The United States can play an important role in encouraging and increasing the Nigerian judiciary to prosecute, the report states. At the same time, the U.S. government needs to recognize the religious elements in Boko Haram’s ideology and the sectarian aspects of the violence, USCIRF says.
“Acting on such an understanding would better position the United States to engage with both the Nigerian government at all levels and key religious leaders who view the violence partly through a sectarian lens,” the report states. “The United States also should do more to encourage and support the Nigerian government’s efforts to provide additional security personnel to protect northern Christian minorities and clerics and Muslim traditional rulers who denounce Boko Haram attacks, and consider creating a witness protection-like program.”
USCIRF documented at least 50 Boko Haram assaults on churches that took place between Jan. 1, 2012 and July 31, 2013, resulting in the deaths of 336 people. In addition, USCIRF reports 31 separate attacks on Christians or southerners perceived to be Christian, killing at least 166 persons; 23 targeted attacks on clerics or senior Islamic figures critical of Boko Haram, killing at least 60 persons; and 21 attacks on “un-Islamic” institutions or persons engaged in “un-Islamic” behavior, killing at least 74.
The commission noted that on Jan. 2, 2012, Boko Haram called on all Christians and southerners, presumed to be Christian, to leave northern Nigeria within three days or face death. In the following week, more than 30 Christians were shot to death.

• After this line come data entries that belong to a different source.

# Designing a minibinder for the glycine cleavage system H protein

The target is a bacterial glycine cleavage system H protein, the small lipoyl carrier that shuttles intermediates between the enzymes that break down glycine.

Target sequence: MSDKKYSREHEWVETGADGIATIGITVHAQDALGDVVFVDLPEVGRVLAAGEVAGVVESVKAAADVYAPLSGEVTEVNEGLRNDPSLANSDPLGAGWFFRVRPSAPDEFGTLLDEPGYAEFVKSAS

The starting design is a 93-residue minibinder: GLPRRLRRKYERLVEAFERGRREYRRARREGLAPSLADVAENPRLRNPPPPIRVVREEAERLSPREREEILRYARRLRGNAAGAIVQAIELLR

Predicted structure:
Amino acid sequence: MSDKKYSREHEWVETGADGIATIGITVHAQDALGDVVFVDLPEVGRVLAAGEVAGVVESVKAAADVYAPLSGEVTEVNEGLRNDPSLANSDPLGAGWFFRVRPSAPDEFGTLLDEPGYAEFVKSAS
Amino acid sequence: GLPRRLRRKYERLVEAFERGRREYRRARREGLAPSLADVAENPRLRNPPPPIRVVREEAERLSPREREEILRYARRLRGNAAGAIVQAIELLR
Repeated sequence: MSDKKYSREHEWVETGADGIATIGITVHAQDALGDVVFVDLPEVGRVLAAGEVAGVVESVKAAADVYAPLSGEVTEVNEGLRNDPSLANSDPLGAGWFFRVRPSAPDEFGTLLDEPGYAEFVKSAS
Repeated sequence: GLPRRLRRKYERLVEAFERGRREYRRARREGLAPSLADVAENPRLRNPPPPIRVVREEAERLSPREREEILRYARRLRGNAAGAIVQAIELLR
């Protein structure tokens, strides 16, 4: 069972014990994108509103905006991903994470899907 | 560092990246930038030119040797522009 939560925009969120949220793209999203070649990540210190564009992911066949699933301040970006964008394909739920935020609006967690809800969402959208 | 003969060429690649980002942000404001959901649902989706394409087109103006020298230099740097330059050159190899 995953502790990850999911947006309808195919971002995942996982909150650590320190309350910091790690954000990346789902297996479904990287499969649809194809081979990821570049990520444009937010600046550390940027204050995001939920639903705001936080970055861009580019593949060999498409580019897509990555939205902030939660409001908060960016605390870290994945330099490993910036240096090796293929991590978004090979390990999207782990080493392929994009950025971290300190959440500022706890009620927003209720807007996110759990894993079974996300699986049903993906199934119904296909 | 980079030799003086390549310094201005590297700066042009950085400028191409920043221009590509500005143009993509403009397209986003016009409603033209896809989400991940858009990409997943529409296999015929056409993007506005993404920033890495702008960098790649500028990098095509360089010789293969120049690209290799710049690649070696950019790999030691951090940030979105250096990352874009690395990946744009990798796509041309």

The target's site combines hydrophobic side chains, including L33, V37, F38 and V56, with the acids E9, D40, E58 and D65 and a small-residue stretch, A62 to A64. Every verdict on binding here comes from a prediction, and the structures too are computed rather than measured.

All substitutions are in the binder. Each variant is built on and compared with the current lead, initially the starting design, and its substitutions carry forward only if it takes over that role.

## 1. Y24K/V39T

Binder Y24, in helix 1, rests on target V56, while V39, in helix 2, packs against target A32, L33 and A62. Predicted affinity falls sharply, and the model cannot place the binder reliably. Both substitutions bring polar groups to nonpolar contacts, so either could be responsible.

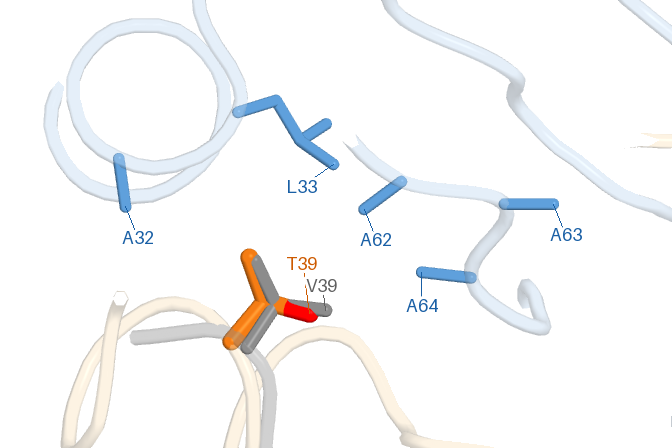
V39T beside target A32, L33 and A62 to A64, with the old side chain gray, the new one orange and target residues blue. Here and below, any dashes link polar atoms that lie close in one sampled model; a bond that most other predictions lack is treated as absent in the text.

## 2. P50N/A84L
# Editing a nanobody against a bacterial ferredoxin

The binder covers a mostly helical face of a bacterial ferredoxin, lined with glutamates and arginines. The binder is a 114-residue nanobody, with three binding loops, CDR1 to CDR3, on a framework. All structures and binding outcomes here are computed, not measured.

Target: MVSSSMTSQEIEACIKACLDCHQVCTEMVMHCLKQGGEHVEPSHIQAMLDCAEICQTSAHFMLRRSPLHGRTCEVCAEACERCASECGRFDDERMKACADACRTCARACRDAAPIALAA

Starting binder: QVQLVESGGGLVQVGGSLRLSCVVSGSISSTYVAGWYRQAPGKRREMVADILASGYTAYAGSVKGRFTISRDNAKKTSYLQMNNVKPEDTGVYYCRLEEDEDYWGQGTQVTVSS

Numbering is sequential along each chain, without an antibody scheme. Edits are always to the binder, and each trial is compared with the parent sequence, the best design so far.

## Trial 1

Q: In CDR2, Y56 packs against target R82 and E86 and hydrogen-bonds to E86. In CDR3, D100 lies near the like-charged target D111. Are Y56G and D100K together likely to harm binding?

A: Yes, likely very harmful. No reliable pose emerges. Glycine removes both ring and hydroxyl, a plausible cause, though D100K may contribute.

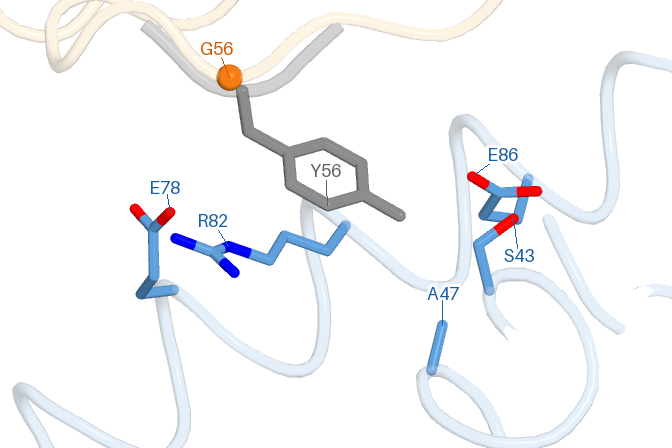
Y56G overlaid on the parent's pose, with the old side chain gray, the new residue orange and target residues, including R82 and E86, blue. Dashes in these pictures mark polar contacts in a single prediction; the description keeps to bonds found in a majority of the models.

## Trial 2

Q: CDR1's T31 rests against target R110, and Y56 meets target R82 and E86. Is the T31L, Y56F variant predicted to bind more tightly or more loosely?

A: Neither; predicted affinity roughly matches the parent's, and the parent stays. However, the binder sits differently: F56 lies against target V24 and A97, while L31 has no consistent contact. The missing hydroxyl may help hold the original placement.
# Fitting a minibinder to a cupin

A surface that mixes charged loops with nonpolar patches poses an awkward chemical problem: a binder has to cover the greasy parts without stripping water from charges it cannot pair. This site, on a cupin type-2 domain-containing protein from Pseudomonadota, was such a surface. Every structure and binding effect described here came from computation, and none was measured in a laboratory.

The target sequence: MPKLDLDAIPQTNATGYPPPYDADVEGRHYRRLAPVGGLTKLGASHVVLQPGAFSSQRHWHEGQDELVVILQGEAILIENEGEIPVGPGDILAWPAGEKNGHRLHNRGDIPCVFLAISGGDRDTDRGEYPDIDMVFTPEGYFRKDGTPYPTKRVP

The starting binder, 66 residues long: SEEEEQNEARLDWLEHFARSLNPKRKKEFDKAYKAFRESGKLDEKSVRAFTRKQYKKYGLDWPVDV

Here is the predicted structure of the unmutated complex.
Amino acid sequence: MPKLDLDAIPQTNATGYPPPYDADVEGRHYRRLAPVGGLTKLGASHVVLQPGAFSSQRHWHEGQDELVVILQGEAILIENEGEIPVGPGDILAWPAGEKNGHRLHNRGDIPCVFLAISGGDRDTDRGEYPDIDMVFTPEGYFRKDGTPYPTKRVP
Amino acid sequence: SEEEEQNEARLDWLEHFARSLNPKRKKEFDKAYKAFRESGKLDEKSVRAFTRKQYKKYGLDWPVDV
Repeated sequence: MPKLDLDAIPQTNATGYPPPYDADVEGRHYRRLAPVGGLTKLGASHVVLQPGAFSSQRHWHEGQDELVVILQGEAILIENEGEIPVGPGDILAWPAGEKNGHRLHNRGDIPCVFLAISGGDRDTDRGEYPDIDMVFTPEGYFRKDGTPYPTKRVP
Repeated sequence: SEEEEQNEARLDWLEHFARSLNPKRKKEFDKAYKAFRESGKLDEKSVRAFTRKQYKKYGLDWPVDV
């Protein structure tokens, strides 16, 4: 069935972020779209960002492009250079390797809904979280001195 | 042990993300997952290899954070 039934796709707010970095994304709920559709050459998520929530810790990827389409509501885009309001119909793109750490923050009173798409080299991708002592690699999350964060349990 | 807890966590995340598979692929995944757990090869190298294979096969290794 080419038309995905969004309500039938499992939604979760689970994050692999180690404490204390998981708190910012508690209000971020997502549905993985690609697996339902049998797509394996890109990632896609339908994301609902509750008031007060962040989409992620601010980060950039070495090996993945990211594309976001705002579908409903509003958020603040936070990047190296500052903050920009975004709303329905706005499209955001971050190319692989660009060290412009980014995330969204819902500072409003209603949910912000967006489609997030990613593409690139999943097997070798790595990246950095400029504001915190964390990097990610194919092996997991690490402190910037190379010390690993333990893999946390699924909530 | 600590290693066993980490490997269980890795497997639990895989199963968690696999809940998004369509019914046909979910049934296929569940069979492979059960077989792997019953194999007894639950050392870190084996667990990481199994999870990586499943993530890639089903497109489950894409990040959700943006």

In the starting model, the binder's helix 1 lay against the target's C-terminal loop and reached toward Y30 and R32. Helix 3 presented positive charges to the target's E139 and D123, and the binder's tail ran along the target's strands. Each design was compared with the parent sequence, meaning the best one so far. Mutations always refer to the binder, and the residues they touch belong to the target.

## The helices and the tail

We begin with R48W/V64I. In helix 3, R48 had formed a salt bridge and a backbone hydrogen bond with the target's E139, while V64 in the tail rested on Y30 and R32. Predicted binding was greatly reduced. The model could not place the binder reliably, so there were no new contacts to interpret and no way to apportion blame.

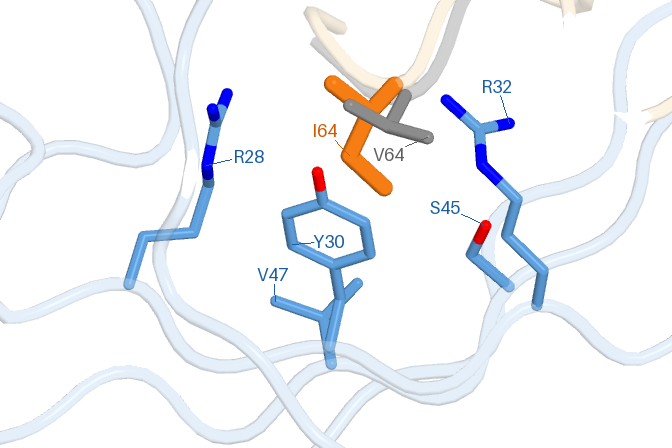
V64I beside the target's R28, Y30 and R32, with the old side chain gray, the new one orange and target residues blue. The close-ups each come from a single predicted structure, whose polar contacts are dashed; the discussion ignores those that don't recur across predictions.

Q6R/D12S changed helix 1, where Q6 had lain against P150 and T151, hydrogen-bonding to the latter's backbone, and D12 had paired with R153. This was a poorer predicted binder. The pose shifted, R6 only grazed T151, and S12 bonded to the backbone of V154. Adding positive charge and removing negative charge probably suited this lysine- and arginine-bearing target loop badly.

“Boko Haram continues to target and kill individual Christians and southerners,” the USCIRF report states, noting among them the Nov. 25, 2012 shooting deaths of a Christian couple and their son in Kano, Kano state; the Dec. 1, 2012 slitting of the throats of Christians in attacks on four churches; and the May 14 slaying in Maiduguri, Borno state of the Rev. Faye Pama Musa, secretary of the Borno state CAN. On July 30, in Kano, four bombs exploded in the Christian area of Sabon Gari, killing at least 45 persons and damaging two churches, the report notes.
Citing “continued Muslim-Christian violence” as well as Boko Haram murders, the USCIRF report states that religion has become an increasingly key factor, “as much of the violence results from the misuse of ‘faith’ to foster political, economic, and/or ethnic discord, thereby elevating religious identifications and transforming violence in Nigeria’s north and Middle Belt into religious conflicts.”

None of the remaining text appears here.